TASK DIRECTIONS:
Only certain lines below are wanted: those starting at the line containing "R1S and F4L" and ending at the line containing "Colleague: Predicted recognition", both included, each retyped exactly.

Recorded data
* * * * * * * * *
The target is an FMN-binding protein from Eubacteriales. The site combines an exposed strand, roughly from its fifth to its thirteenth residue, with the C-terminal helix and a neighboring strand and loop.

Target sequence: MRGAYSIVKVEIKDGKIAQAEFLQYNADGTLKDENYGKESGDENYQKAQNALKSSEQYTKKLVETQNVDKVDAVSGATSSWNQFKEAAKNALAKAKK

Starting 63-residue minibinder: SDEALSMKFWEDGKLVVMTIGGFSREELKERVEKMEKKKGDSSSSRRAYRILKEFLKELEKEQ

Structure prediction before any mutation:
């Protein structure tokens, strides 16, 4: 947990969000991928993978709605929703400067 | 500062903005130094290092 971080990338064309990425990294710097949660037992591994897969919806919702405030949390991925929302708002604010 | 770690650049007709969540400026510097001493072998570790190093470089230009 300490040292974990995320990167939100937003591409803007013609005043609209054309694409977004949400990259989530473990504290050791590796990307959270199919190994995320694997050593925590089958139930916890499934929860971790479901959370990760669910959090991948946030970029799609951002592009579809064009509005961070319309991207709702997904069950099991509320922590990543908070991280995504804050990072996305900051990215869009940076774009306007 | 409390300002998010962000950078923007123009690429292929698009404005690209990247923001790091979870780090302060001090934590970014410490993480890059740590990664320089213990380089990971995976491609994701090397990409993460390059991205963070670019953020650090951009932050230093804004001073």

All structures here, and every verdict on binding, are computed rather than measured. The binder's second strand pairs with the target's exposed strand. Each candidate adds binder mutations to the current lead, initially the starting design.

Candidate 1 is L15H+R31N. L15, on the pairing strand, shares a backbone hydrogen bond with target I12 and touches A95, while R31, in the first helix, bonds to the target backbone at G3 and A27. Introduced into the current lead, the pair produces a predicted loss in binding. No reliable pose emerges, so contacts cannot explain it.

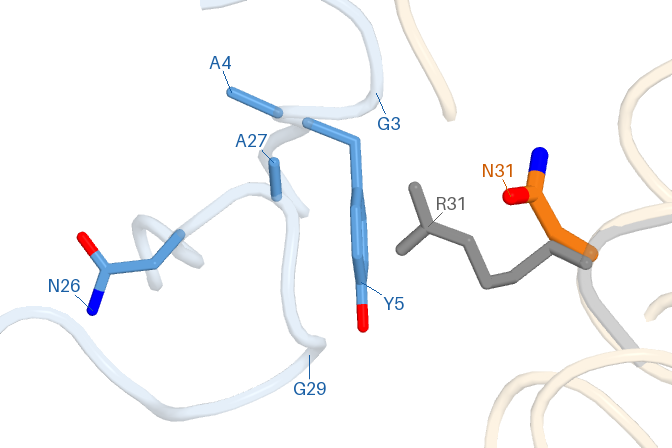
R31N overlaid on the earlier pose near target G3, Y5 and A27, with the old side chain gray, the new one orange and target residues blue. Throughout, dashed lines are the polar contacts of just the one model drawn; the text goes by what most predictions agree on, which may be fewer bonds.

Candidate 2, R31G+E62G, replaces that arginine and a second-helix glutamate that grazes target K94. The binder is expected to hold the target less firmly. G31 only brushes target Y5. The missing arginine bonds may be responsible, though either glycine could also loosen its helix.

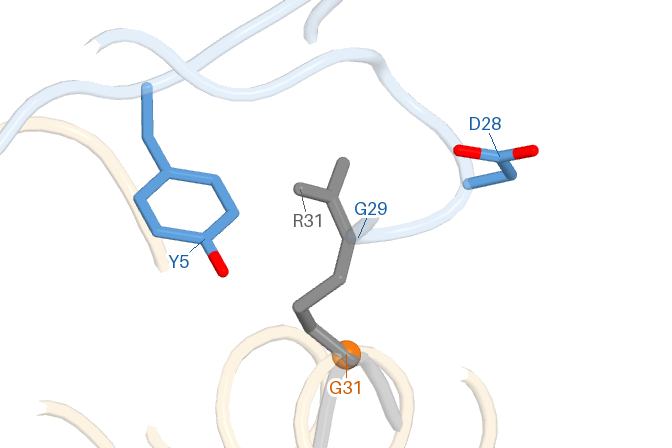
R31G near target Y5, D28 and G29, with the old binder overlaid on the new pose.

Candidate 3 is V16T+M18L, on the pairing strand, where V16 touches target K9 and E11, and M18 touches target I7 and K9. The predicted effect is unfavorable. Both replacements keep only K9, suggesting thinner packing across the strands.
* * * * * * * * *
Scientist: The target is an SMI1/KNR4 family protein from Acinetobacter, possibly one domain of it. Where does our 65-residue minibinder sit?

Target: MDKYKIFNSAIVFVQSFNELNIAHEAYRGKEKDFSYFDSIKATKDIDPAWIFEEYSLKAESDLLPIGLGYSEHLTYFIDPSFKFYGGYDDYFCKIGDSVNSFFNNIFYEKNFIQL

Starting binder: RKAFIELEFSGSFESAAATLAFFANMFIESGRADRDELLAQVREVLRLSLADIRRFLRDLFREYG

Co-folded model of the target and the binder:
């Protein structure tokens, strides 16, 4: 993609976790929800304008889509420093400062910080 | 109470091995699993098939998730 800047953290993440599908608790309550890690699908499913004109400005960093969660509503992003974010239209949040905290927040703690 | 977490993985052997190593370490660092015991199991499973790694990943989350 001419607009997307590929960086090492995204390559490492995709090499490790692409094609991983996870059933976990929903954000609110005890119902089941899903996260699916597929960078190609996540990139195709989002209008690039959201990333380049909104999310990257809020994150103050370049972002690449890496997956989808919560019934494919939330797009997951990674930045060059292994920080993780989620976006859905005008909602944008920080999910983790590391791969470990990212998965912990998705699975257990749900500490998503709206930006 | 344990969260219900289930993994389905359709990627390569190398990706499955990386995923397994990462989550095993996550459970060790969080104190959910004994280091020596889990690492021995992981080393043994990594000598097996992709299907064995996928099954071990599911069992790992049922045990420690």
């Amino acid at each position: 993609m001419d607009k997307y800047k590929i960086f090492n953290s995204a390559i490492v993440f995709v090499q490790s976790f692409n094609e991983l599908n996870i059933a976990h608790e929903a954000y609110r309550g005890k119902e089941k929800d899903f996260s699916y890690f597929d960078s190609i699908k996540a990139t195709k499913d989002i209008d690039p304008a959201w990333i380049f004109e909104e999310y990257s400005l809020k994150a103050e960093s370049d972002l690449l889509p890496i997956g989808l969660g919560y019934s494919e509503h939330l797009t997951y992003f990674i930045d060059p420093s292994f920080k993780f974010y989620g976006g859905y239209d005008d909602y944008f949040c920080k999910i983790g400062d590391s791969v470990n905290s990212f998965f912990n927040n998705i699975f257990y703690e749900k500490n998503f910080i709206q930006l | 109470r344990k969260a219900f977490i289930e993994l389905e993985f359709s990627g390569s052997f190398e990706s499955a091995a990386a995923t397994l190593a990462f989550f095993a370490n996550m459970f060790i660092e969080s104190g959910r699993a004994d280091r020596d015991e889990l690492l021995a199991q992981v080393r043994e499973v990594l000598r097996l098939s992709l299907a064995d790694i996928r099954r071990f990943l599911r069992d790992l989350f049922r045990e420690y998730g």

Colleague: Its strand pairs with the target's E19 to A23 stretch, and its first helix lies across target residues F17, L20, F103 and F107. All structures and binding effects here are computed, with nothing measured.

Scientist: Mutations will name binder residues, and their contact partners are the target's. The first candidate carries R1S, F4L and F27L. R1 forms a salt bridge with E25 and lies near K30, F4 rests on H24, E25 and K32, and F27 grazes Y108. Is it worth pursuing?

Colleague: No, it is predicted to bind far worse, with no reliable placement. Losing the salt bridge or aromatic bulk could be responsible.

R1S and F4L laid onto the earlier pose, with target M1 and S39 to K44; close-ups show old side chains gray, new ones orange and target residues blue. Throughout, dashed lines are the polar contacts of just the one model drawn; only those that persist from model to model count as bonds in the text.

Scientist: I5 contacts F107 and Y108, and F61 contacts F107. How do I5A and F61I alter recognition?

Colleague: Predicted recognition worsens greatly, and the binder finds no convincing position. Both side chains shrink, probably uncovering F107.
* * * * * * * * *
ANSWER SECTION:
R1S and F4L laid onto the earlier pose, with target M1 and S39 to K44; close-ups show old side chains gray, new ones orange and target residues blue. Throughout, dashed lines are the polar contacts of just the one model drawn; only those that persist from model to model count as bonds in the text.

Scientist: I5 contacts F107 and Y108, and F61 contacts F107. How do I5A and F61I alter recognition?

Colleague: Predicted recognition worsens greatly, and the binder finds no convincing position. Both side chains shrink, probably uncovering F107.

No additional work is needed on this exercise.